Mille propos réjouissants se succédèrent, mais comme ce n’est pas mon affaire de les répéter, je n’en rapporterai qu’un, et encore parce qu’il vient de Jules Romain, ce merveilleux peintre. Après avoir regardé tous les convives, et surtout les femmes, il s’adressa à Michelagnolo et lui dit : — « Michelagnolo mio, ce nom de corneilles, dont vous avez baptisé ces dames, leur convient fort bien aujourd’hui, quoiqu’elles soient un peu moins belles que des corneilles, auprès d’un des plus beaux paons que l’on puisse imaginer. »

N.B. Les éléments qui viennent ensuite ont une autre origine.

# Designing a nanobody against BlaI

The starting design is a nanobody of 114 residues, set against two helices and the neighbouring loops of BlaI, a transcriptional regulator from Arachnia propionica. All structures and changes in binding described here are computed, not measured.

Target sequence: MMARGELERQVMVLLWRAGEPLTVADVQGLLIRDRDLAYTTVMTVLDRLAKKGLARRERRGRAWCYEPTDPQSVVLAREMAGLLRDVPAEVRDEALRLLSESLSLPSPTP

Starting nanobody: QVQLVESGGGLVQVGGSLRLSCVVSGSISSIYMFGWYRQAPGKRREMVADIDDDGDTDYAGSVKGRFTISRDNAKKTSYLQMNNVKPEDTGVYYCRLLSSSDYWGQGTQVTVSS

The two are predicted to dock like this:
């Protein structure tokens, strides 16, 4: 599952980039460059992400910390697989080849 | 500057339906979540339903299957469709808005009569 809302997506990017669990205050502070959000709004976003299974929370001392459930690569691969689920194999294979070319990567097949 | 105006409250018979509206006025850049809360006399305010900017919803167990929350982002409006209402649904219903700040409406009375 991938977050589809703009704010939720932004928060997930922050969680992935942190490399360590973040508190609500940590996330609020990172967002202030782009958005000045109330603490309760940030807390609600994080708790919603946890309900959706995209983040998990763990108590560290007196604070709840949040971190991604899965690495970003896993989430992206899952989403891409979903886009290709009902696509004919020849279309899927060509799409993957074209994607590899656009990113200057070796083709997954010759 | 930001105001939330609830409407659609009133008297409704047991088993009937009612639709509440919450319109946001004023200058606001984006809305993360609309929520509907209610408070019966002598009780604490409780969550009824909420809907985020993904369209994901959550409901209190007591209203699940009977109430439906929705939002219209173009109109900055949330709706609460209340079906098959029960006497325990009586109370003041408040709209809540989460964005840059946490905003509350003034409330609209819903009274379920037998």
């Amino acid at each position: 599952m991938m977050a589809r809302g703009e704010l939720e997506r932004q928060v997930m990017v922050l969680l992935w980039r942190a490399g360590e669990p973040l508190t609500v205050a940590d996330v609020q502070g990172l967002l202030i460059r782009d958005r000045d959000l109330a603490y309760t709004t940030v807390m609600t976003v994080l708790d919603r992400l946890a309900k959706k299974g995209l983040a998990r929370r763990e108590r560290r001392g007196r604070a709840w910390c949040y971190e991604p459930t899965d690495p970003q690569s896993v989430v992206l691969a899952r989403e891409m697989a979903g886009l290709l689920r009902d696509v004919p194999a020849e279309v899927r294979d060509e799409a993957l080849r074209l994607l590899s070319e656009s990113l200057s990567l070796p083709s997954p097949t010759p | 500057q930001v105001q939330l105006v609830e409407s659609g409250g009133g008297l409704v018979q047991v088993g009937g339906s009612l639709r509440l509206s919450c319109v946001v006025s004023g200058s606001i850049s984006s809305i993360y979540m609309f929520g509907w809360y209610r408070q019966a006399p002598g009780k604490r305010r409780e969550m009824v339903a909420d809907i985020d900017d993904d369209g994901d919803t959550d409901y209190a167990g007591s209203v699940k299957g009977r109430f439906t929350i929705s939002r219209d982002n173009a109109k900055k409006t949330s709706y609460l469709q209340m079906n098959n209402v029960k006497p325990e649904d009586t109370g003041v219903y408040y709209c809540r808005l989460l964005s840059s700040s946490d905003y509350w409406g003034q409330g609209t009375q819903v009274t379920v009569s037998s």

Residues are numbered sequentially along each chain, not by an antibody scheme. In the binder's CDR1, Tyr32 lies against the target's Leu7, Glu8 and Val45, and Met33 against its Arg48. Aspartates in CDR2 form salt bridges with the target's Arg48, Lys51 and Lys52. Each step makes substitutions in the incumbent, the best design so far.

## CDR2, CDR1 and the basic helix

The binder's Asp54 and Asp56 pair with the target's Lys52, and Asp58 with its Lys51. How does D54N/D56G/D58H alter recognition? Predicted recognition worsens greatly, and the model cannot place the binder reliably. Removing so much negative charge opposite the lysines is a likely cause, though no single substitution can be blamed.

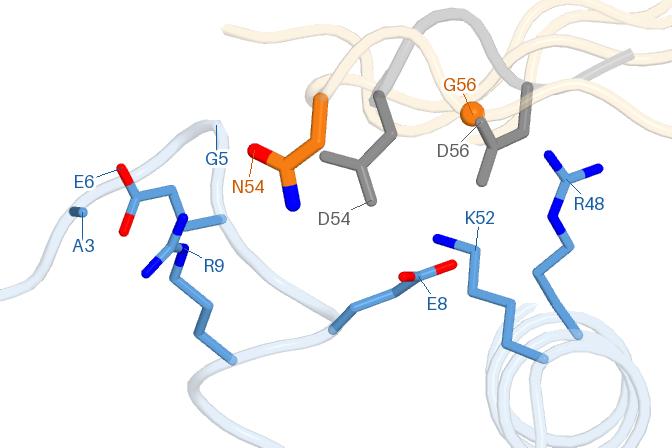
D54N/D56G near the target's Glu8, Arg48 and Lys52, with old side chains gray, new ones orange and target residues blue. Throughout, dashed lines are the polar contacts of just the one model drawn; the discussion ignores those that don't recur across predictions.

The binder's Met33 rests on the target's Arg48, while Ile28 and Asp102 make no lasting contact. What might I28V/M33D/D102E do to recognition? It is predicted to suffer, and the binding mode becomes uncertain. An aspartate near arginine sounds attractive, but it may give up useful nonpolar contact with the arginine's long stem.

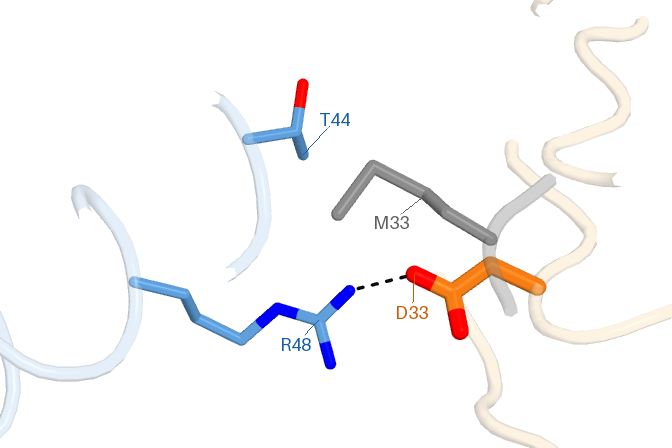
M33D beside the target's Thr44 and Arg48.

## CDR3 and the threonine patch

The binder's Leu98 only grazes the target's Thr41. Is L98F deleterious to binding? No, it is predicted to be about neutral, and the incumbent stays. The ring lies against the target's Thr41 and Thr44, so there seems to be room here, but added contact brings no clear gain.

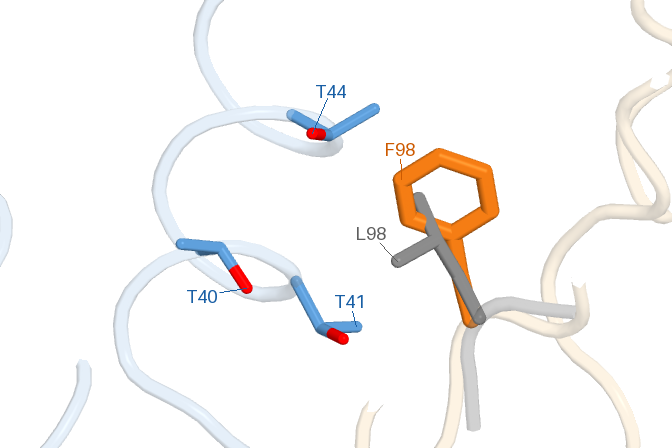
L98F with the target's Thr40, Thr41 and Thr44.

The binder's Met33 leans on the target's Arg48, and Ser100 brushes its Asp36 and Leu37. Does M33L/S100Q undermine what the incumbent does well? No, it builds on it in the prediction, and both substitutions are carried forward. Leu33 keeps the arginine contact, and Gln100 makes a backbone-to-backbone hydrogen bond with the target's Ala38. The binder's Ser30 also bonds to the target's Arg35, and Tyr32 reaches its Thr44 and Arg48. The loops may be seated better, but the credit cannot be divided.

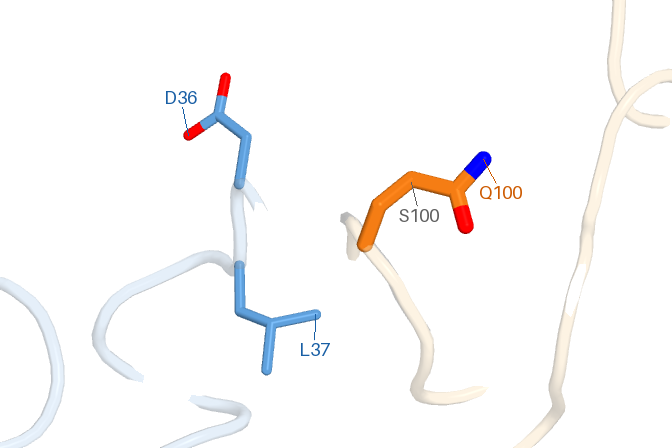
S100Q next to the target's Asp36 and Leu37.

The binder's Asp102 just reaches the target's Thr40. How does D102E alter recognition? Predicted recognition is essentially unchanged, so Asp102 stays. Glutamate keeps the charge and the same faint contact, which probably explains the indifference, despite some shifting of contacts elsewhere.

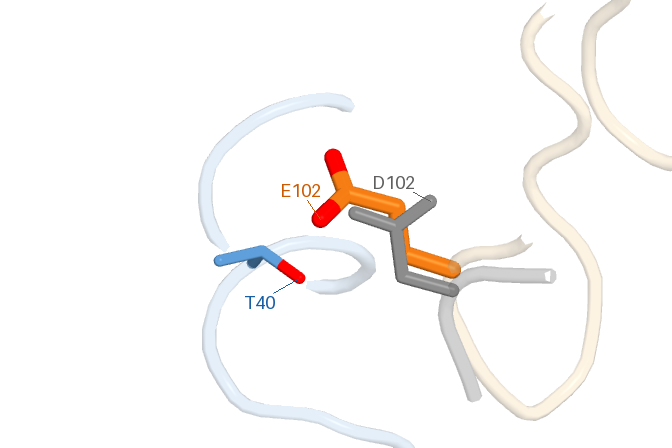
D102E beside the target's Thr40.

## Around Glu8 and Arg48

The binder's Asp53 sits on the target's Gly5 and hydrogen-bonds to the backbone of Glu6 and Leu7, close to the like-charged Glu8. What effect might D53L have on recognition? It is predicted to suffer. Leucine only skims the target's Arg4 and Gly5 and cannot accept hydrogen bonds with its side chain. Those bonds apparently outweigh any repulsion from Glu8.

Le souper servi, Jules demanda la permission de nous placer lui-même à table. Sa requête lui ayant été accordée, il prit les femmes par la main, les conduisit à leurs siéges, et assigna celui du milieu à mon bel enfant ; puis il mit les hommes en face, et moi au centre, en me disant que j’avais mérité cet honneur. Derrière les femmes était un magnifique espalier de jasmins naturels, sur lequel leurs figures, et surtout celle de Diego, se détachaient d’une manière si ravissante, qu’il est impossible de l’exprimer.

Ce souper, où la chère était d’une recherche et d’une abondance extrêmes, se passa le mieux du monde.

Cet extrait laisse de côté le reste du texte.